What this task involves: Could you give back exactly the lines below from the one with "Combining D9A, L12I" through the one with "E20D near the", without a single picture?

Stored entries
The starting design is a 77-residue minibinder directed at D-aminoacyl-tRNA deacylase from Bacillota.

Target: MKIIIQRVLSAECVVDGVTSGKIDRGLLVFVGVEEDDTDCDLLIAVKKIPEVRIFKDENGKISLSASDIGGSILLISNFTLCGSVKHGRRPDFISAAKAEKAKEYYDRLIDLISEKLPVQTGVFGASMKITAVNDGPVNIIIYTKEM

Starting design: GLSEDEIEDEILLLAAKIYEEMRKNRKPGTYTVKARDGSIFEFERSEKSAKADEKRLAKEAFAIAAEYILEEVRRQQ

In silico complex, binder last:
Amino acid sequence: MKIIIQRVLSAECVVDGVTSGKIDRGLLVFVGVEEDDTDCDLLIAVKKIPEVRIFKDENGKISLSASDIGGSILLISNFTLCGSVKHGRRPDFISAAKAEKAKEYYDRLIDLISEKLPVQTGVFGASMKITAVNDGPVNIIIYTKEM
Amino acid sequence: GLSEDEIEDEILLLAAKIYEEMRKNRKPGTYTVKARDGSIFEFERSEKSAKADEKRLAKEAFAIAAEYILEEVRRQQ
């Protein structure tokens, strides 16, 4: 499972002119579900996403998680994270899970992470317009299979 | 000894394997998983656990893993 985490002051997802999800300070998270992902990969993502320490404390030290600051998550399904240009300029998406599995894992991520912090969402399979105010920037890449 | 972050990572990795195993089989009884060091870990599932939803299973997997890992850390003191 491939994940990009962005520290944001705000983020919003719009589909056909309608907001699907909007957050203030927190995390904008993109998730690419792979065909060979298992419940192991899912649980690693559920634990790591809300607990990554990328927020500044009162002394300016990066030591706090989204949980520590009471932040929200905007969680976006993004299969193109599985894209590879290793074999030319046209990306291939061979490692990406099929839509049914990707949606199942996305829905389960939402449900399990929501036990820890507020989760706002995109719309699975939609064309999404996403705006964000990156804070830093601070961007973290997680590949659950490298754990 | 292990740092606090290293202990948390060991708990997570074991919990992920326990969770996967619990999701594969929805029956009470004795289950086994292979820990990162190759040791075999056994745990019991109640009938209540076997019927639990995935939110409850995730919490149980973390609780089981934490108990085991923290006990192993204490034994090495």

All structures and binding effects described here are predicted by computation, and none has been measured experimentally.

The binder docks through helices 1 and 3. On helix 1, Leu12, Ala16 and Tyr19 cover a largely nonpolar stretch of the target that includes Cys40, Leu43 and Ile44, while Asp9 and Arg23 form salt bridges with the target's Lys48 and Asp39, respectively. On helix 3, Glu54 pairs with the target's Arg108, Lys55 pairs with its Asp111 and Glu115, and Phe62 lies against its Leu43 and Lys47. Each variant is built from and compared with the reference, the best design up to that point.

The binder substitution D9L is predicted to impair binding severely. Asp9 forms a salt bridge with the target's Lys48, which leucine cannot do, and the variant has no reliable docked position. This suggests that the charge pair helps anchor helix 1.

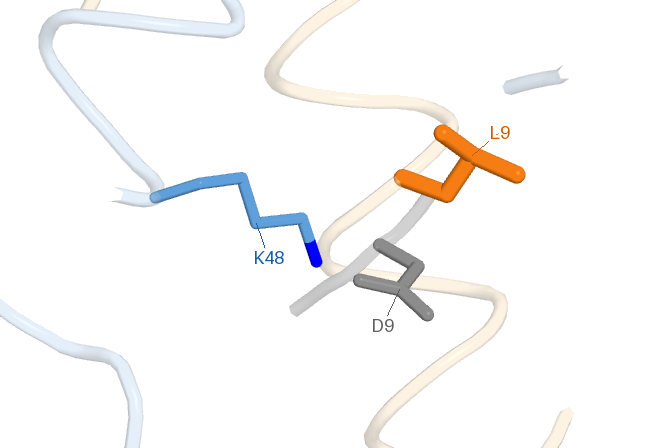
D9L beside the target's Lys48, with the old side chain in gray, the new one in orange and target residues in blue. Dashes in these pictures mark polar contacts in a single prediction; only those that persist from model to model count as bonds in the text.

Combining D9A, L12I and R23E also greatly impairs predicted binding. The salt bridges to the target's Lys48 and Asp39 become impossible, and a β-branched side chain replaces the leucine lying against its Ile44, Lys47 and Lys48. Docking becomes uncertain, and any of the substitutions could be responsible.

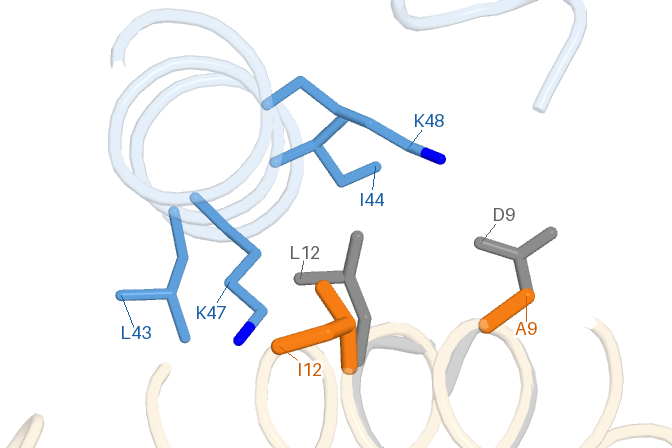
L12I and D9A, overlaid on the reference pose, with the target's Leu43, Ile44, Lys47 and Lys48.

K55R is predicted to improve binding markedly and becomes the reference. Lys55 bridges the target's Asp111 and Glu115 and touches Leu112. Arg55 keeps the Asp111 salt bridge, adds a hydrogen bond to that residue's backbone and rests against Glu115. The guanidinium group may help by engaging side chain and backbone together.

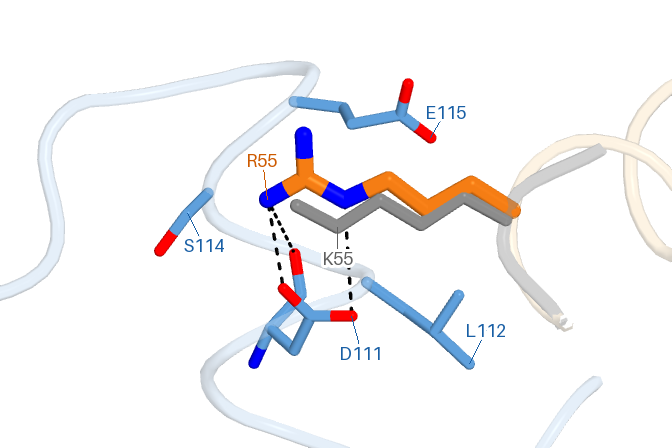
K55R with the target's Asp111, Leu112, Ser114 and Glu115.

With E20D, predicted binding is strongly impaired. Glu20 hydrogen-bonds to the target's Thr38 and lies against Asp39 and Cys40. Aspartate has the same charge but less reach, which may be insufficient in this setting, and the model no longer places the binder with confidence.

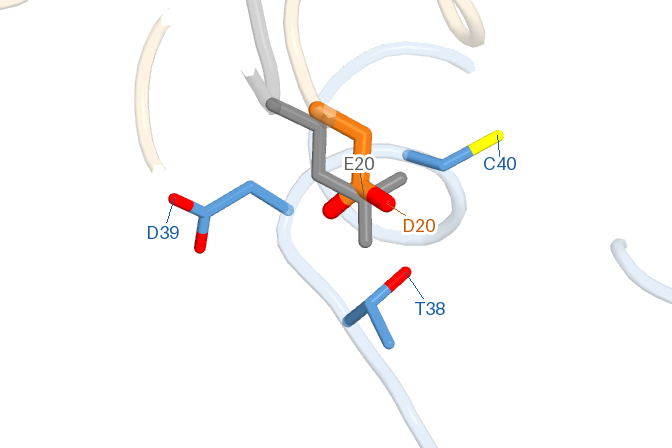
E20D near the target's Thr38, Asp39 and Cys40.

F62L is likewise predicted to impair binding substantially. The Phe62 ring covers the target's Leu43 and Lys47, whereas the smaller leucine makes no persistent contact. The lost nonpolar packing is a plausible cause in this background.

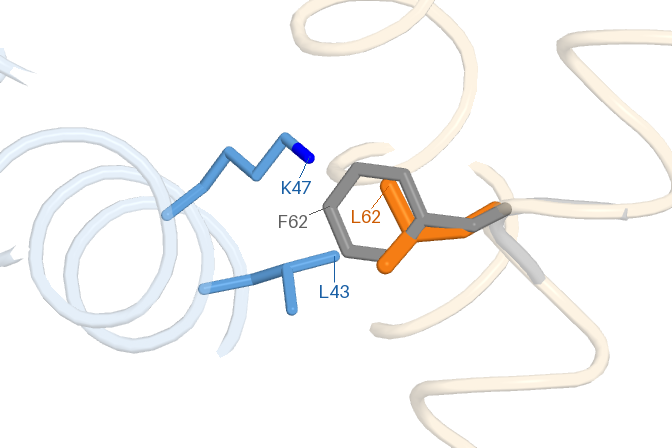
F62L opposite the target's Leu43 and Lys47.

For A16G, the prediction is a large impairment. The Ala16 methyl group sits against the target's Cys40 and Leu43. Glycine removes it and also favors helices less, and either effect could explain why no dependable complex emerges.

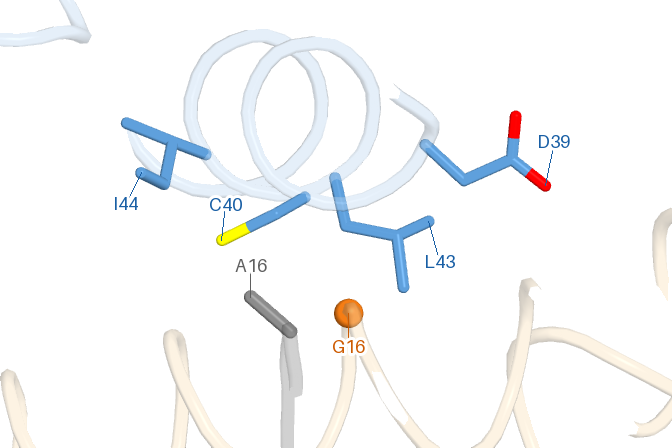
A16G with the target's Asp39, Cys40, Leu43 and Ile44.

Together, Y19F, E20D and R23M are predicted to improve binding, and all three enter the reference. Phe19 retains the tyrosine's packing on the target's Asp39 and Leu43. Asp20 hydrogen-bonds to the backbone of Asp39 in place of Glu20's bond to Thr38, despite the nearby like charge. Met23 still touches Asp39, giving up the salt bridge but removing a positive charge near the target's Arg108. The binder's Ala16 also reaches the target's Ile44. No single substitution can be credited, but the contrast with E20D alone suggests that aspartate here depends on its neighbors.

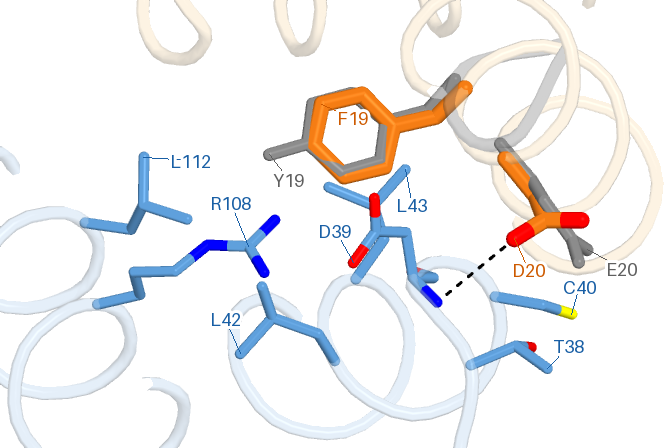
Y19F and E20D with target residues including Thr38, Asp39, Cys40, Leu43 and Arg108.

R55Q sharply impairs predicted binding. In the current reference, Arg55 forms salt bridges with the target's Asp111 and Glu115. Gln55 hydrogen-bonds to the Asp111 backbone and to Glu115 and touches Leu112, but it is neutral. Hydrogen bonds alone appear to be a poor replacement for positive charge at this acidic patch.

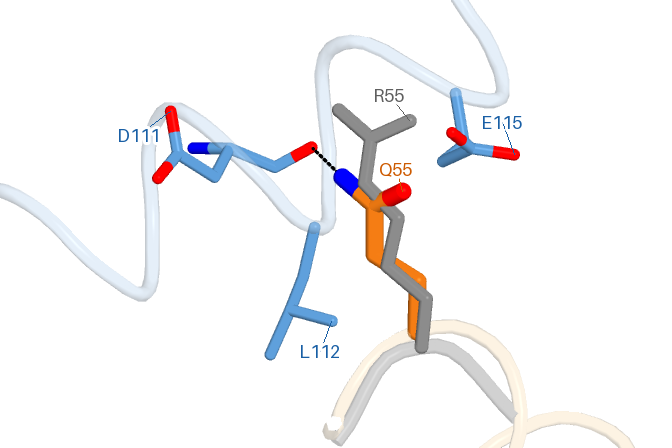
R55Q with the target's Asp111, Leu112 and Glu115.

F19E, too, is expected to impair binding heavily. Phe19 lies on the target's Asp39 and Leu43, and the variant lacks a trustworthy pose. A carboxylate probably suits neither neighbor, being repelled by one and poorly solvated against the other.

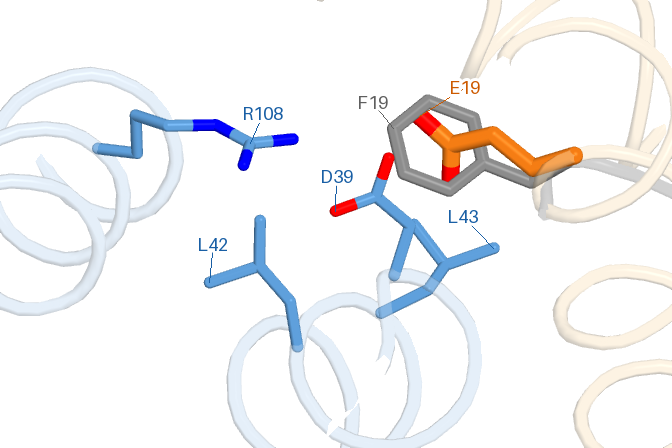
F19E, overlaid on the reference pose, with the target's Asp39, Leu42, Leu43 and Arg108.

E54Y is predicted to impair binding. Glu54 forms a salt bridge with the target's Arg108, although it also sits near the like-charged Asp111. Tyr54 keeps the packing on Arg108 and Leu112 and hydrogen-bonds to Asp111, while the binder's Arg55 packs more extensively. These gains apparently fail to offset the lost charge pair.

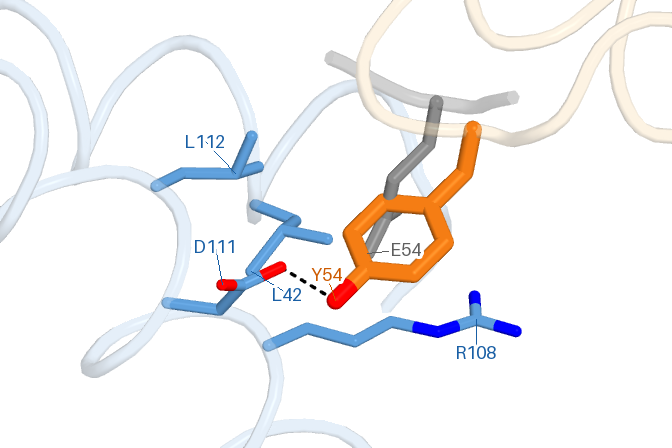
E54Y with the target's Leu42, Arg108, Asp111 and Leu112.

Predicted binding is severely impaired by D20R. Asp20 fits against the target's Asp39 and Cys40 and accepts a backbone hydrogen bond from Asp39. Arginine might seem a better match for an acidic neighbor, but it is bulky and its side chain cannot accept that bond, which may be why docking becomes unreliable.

Solution to the problem:
Combining D9A, L12I and R23E also greatly impairs predicted binding. The salt bridges to the target's Lys48 and Asp39 become impossible, and a β-branched side chain replaces the leucine lying against its Ile44, Lys47 and Lys48. Docking becomes uncertain, and any of the substitutions could be responsible.

L12I and D9A, overlaid on the reference pose, with the target's Leu43, Ile44, Lys47 and Lys48.

K55R is predicted to improve binding markedly and becomes the reference. Lys55 bridges the target's Asp111 and Glu115 and touches Leu112. Arg55 keeps the Asp111 salt bridge, adds a hydrogen bond to that residue's backbone and rests against Glu115. The guanidinium group may help by engaging side chain and backbone together.

K55R with the target's Asp111, Leu112, Ser114 and Glu115.

With E20D, predicted binding is strongly impaired. Glu20 hydrogen-bonds to the target's Thr38 and lies against Asp39 and Cys40. Aspartate has the same charge but less reach, which may be insufficient in this setting, and the model no longer places the binder with confidence.

E20D near the target's Thr38, Asp39 and Cys40.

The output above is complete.